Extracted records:
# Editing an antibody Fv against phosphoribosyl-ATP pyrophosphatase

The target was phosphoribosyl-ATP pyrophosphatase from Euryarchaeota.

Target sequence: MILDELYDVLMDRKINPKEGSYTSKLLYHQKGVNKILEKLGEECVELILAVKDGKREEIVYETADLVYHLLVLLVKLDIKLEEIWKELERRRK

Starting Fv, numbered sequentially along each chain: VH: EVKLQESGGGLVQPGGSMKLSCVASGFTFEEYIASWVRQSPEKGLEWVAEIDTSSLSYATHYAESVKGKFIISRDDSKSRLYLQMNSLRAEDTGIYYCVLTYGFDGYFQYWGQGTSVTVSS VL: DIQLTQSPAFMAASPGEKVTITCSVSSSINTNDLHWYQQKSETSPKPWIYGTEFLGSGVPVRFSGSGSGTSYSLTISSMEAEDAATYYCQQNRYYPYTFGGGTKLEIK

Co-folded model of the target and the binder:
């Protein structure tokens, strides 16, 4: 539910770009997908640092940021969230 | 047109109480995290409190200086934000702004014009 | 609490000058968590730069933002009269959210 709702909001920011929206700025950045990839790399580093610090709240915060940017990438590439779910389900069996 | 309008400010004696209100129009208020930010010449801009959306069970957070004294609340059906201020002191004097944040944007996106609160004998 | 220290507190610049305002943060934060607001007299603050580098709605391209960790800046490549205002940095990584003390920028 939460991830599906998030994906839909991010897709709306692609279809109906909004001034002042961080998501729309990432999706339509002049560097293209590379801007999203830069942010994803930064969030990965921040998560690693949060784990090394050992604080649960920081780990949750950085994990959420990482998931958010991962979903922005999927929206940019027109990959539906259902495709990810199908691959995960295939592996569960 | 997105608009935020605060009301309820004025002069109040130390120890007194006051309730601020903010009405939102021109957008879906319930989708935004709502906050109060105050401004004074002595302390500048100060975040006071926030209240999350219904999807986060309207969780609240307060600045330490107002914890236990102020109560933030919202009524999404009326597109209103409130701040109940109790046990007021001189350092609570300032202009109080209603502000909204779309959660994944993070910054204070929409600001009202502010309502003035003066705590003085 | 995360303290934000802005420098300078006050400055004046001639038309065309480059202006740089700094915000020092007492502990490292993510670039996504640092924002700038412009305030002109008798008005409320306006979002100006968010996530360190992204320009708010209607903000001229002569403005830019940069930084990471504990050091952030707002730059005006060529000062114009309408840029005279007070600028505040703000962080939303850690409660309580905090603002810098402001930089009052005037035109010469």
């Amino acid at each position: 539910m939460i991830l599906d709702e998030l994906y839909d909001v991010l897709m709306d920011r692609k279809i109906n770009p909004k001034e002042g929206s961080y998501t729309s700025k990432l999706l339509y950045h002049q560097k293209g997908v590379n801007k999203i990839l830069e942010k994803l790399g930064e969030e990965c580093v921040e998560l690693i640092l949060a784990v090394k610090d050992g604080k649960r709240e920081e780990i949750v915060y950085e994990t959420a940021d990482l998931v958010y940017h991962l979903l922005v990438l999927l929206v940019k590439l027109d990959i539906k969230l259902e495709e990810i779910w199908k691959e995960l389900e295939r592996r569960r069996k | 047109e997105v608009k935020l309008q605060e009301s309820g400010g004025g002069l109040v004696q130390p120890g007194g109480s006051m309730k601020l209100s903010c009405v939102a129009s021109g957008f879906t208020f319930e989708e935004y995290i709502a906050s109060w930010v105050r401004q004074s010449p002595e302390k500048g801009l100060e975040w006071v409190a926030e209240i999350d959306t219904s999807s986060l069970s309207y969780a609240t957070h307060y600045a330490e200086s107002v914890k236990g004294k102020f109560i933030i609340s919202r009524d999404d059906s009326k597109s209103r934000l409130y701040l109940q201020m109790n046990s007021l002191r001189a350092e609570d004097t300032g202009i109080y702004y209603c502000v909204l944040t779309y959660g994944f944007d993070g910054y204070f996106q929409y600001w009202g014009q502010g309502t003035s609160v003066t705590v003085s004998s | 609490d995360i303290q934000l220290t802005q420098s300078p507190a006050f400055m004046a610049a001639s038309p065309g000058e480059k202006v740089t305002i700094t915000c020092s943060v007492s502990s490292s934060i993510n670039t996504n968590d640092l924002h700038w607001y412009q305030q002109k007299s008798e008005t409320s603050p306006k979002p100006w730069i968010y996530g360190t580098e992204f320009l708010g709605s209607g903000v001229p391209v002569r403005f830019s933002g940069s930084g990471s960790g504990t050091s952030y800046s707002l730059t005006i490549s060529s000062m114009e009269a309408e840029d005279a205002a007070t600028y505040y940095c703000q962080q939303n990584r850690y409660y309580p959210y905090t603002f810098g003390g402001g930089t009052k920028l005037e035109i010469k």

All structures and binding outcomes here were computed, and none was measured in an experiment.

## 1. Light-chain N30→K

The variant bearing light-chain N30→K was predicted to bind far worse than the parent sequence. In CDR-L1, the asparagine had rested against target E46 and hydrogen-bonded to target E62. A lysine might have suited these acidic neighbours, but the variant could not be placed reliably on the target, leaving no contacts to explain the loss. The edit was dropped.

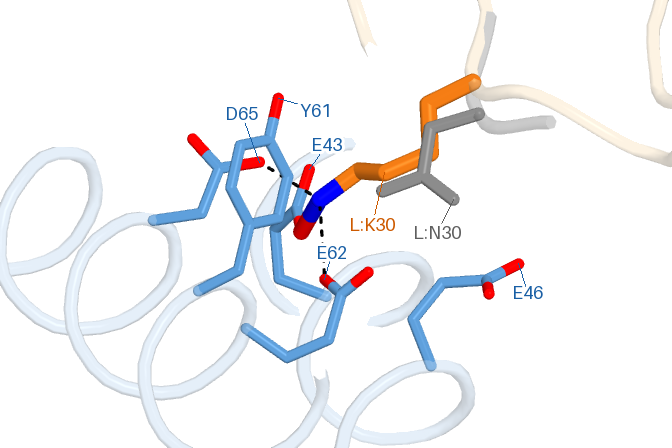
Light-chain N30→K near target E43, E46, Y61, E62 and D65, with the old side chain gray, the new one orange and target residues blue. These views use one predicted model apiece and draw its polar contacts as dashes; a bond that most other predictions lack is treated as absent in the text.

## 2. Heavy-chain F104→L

[To do]
Tally up the lines above containing "pyrophosphatase"; the number is the full answer.

[Task answer]
2